*** Exercise data ***

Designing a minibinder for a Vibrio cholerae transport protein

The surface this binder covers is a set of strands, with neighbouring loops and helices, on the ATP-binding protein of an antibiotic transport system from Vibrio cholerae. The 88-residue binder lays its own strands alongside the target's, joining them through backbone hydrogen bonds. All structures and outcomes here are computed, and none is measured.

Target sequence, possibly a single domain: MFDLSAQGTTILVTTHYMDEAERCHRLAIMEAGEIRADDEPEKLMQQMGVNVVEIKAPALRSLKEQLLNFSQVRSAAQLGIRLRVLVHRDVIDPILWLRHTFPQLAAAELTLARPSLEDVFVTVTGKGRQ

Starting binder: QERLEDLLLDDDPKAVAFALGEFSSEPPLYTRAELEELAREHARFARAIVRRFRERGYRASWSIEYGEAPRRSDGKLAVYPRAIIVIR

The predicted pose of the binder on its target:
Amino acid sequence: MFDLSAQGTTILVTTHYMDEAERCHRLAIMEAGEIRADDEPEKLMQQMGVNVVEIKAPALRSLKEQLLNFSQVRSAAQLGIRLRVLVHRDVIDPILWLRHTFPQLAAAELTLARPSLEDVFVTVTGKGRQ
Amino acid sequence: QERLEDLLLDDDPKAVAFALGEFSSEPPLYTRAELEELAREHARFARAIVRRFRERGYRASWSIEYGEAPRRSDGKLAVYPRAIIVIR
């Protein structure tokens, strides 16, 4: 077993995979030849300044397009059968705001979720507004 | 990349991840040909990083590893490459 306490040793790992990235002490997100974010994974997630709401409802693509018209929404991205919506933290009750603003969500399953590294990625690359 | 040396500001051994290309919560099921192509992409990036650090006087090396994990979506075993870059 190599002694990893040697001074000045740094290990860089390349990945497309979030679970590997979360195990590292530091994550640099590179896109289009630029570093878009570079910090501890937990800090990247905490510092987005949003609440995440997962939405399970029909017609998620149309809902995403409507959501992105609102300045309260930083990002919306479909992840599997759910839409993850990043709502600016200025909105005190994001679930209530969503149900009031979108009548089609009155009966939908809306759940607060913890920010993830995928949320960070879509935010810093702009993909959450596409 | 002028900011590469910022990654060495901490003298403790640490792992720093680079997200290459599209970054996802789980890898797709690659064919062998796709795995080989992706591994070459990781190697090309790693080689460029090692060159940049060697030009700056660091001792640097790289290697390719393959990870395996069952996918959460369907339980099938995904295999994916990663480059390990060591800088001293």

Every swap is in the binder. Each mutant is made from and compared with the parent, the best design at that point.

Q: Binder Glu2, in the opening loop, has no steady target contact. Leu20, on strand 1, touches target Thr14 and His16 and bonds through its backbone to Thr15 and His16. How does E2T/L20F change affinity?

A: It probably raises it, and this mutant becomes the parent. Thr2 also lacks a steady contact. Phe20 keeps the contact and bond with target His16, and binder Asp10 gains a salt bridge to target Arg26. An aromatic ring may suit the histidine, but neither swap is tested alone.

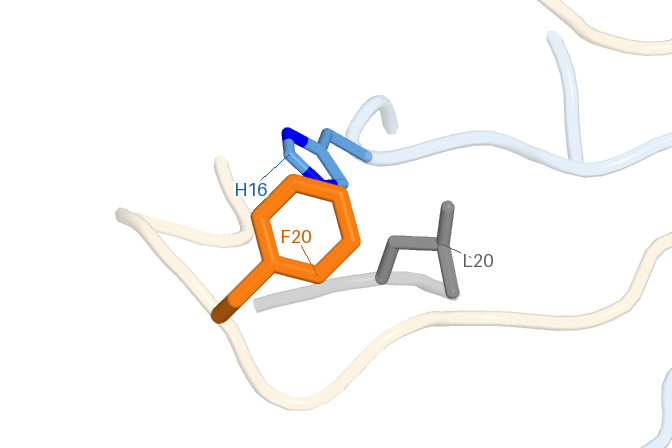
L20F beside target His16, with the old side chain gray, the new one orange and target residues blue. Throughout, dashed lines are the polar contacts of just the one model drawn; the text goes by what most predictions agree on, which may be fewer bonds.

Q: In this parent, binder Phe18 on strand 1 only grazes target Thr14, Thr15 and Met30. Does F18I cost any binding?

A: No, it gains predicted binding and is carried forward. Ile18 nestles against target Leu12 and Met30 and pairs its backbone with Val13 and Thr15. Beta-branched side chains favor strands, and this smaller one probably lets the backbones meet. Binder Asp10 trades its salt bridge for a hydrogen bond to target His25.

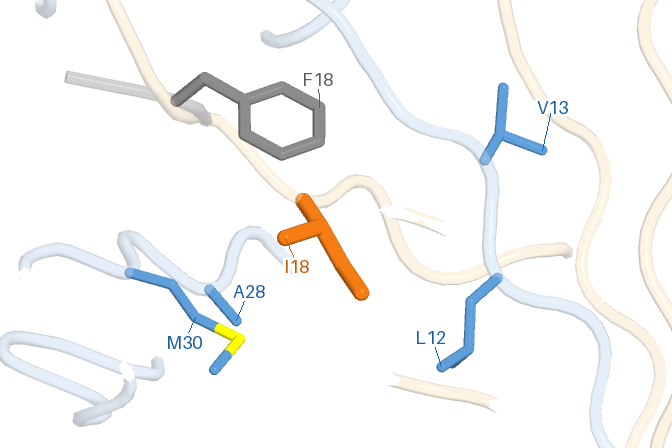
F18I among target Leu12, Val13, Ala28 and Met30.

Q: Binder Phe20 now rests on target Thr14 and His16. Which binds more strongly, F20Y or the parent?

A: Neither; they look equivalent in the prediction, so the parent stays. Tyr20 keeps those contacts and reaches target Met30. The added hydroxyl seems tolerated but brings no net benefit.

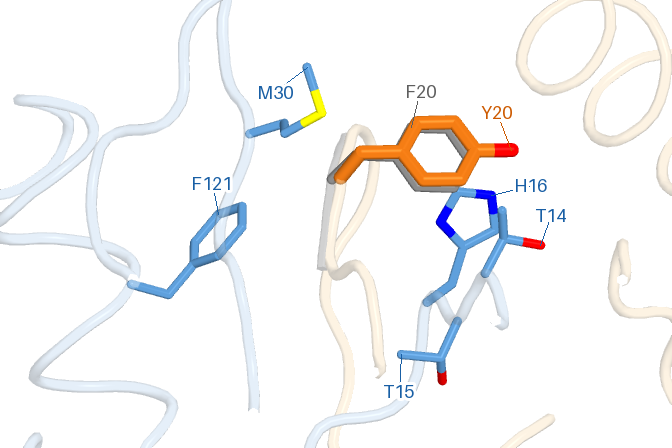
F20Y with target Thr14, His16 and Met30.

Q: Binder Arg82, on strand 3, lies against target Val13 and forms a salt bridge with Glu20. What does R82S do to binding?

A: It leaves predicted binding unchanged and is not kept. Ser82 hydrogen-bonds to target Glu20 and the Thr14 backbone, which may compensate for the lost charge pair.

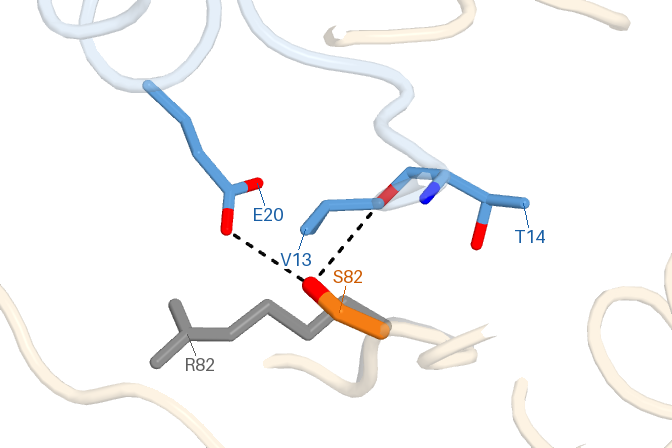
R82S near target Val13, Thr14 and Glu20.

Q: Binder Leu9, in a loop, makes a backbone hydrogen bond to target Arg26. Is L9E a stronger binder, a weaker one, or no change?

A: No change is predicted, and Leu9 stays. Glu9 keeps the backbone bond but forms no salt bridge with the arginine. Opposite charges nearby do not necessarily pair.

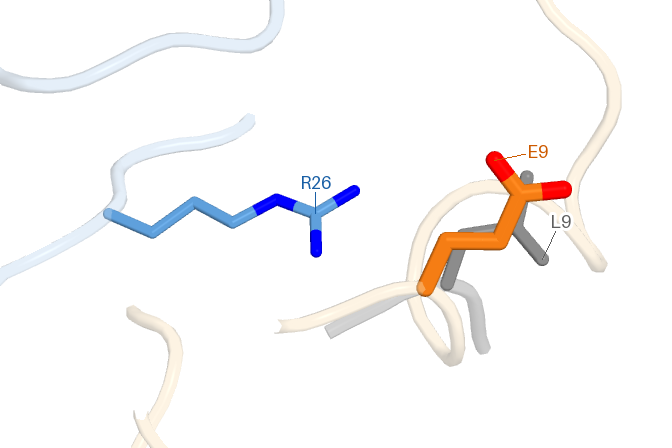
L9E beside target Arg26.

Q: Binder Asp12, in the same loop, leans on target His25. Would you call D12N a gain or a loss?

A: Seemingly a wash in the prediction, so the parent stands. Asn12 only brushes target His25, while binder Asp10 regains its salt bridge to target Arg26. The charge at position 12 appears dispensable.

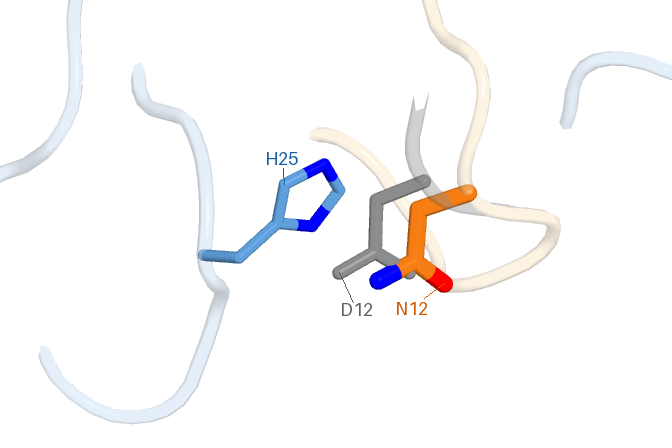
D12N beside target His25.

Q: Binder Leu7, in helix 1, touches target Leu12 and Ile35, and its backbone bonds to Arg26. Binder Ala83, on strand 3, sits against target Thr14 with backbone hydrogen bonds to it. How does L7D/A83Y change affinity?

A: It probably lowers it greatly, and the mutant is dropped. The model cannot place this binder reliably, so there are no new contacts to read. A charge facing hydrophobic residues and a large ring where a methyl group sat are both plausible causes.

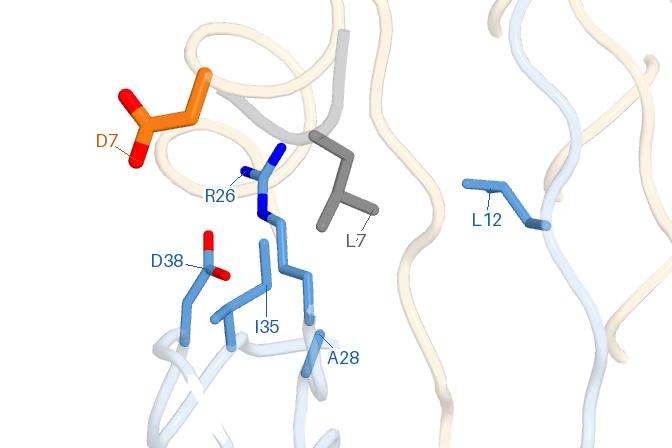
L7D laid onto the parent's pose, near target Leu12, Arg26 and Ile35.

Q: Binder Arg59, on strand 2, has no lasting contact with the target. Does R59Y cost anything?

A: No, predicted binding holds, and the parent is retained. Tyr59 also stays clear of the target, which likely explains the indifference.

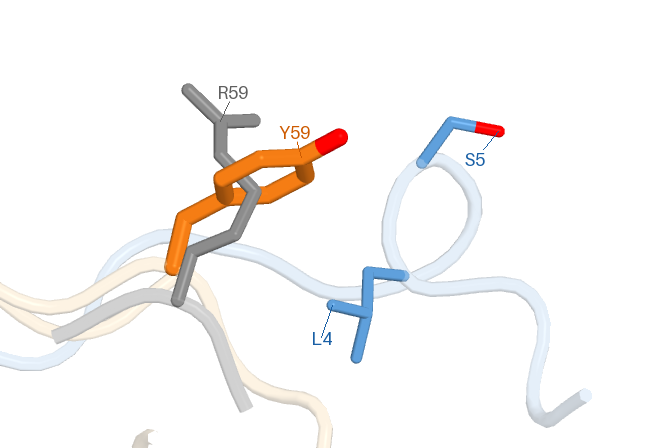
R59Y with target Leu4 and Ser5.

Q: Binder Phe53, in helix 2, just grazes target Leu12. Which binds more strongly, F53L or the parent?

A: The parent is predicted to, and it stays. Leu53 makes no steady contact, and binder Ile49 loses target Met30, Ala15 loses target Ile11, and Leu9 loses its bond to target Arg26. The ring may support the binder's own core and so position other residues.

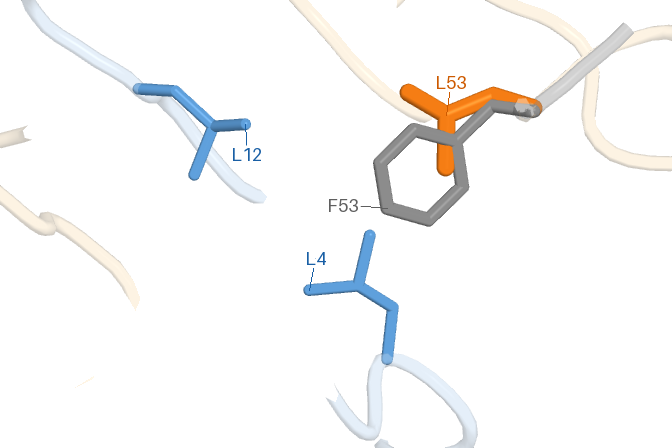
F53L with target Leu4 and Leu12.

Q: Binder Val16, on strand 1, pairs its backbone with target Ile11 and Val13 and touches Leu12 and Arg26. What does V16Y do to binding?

*** End of Exercise data ***

__What the task requires__
When you repeat the data, keep it exact and drop every picture.

__Your response__
Designing a minibinder for a Vibrio cholerae transport protein

The surface this binder covers is a set of strands, with neighbouring loops and helices, on the ATP-binding protein of an antibiotic transport system from Vibrio cholerae. The 88-residue binder lays its own strands alongside the target's, joining them through backbone hydrogen bonds. All structures and outcomes here are computed, and none is measured.

Target sequence, possibly a single domain: MFDLSAQGTTILVTTHYMDEAERCHRLAIMEAGEIRADDEPEKLMQQMGVNVVEIKAPALRSLKEQLLNFSQVRSAAQLGIRLRVLVHRDVIDPILWLRHTFPQLAAAELTLARPSLEDVFVTVTGKGRQ

Starting binder: QERLEDLLLDDDPKAVAFALGEFSSEPPLYTRAELEELAREHARFARAIVRRFRERGYRASWSIEYGEAPRRSDGKLAVYPRAIIVIR

The predicted pose of the binder on its target:
Amino acid sequence: MFDLSAQGTTILVTTHYMDEAERCHRLAIMEAGEIRADDEPEKLMQQMGVNVVEIKAPALRSLKEQLLNFSQVRSAAQLGIRLRVLVHRDVIDPILWLRHTFPQLAAAELTLARPSLEDVFVTVTGKGRQ
Amino acid sequence: QERLEDLLLDDDPKAVAFALGEFSSEPPLYTRAELEELAREHARFARAIVRRFRERGYRASWSIEYGEAPRRSDGKLAVYPRAIIVIR
């Protein structure tokens, strides 16, 4: 077993995979030849300044397009059968705001979720507004 | 990349991840040909990083590893490459 306490040793790992990235002490997100974010994974997630709401409802693509018209929404991205919506933290009750603003969500399953590294990625690359 | 040396500001051994290309919560099921192509992409990036650090006087090396994990979506075993870059 190599002694990893040697001074000045740094290990860089390349990945497309979030679970590997979360195990590292530091994550640099590179896109289009630029570093878009570079910090501890937990800090990247905490510092987005949003609440995440997962939405399970029909017609998620149309809902995403409507959501992105609102300045309260930083990002919306479909992840599997759910839409993850990043709502600016200025909105005190994001679930209530969503149900009031979108009548089609009155009966939908809306759940607060913890920010993830995928949320960070879509935010810093702009993909959450596409 | 002028900011590469910022990654060495901490003298403790640490792992720093680079997200290459599209970054996802789980890898797709690659064919062998796709795995080989992706591994070459990781190697090309790693080689460029090692060159940049060697030009700056660091001792640097790289290697390719393959990870395996069952996918959460369907339980099938995904295999994916990663480059390990060591800088001293």

Every swap is in the binder. Each mutant is made from and compared with the parent, the best design at that point.

Q: Binder Glu2, in the opening loop, has no steady target contact. Leu20, on strand 1, touches target Thr14 and His16 and bonds through its backbone to Thr15 and His16. How does E2T/L20F change affinity?

A: It probably raises it, and this mutant becomes the parent. Thr2 also lacks a steady contact. Phe20 keeps the contact and bond with target His16, and binder Asp10 gains a salt bridge to target Arg26. An aromatic ring may suit the histidine, but neither swap is tested alone.

L20F beside target His16, with the old side chain gray, the new one orange and target residues blue. Throughout, dashed lines are the polar contacts of just the one model drawn; the text goes by what most predictions agree on, which may be fewer bonds.

Q: In this parent, binder Phe18 on strand 1 only grazes target Thr14, Thr15 and Met30. Does F18I cost any binding?

A: No, it gains predicted binding and is carried forward. Ile18 nestles against target Leu12 and Met30 and pairs its backbone with Val13 and Thr15. Beta-branched side chains favor strands, and this smaller one probably lets the backbones meet. Binder Asp10 trades its salt bridge for a hydrogen bond to target His25.

F18I among target Leu12, Val13, Ala28 and Met30.

Q: Binder Phe20 now rests on target Thr14 and His16. Which binds more strongly, F20Y or the parent?

A: Neither; they look equivalent in the prediction, so the parent stays. Tyr20 keeps those contacts and reaches target Met30. The added hydroxyl seems tolerated but brings no net benefit.

F20Y with target Thr14, His16 and Met30.

Q: Binder Arg82, on strand 3, lies against target Val13 and forms a salt bridge with Glu20. What does R82S do to binding?

A: It leaves predicted binding unchanged and is not kept. Ser82 hydrogen-bonds to target Glu20 and the Thr14 backbone, which may compensate for the lost charge pair.

R82S near target Val13, Thr14 and Glu20.

Q: Binder Leu9, in a loop, makes a backbone hydrogen bond to target Arg26. Is L9E a stronger binder, a weaker one, or no change?

A: No change is predicted, and Leu9 stays. Glu9 keeps the backbone bond but forms no salt bridge with the arginine. Opposite charges nearby do not necessarily pair.

L9E beside target Arg26.

Q: Binder Asp12, in the same loop, leans on target His25. Would you call D12N a gain or a loss?

A: Seemingly a wash in the prediction, so the parent stands. Asn12 only brushes target His25, while binder Asp10 regains its salt bridge to target Arg26. The charge at position 12 appears dispensable.

D12N beside target His25.

Q: Binder Leu7, in helix 1, touches target Leu12 and Ile35, and its backbone bonds to Arg26. Binder Ala83, on strand 3, sits against target Thr14 with backbone hydrogen bonds to it. How does L7D/A83Y change affinity?

A: It probably lowers it greatly, and the mutant is dropped. The model cannot place this binder reliably, so there are no new contacts to read. A charge facing hydrophobic residues and a large ring where a methyl group sat are both plausible causes.

L7D laid onto the parent's pose, near target Leu12, Arg26 and Ile35.

Q: Binder Arg59, on strand 2, has no lasting contact with the target. Does R59Y cost anything?

A: No, predicted binding holds, and the parent is retained. Tyr59 also stays clear of the target, which likely explains the indifference.

R59Y with target Leu4 and Ser5.

Q: Binder Phe53, in helix 2, just grazes target Leu12. Which binds more strongly, F53L or the parent?

A: The parent is predicted to, and it stays. Leu53 makes no steady contact, and binder Ile49 loses target Met30, Ala15 loses target Ile11, and Leu9 loses its bond to target Arg26. The ring may support the binder's own core and so position other residues.

F53L with target Leu4 and Leu12.

Q: Binder Val16, on strand 1, pairs its backbone with target Ile11 and Val13 and touches Leu12 and Arg26. What does V16Y do to binding?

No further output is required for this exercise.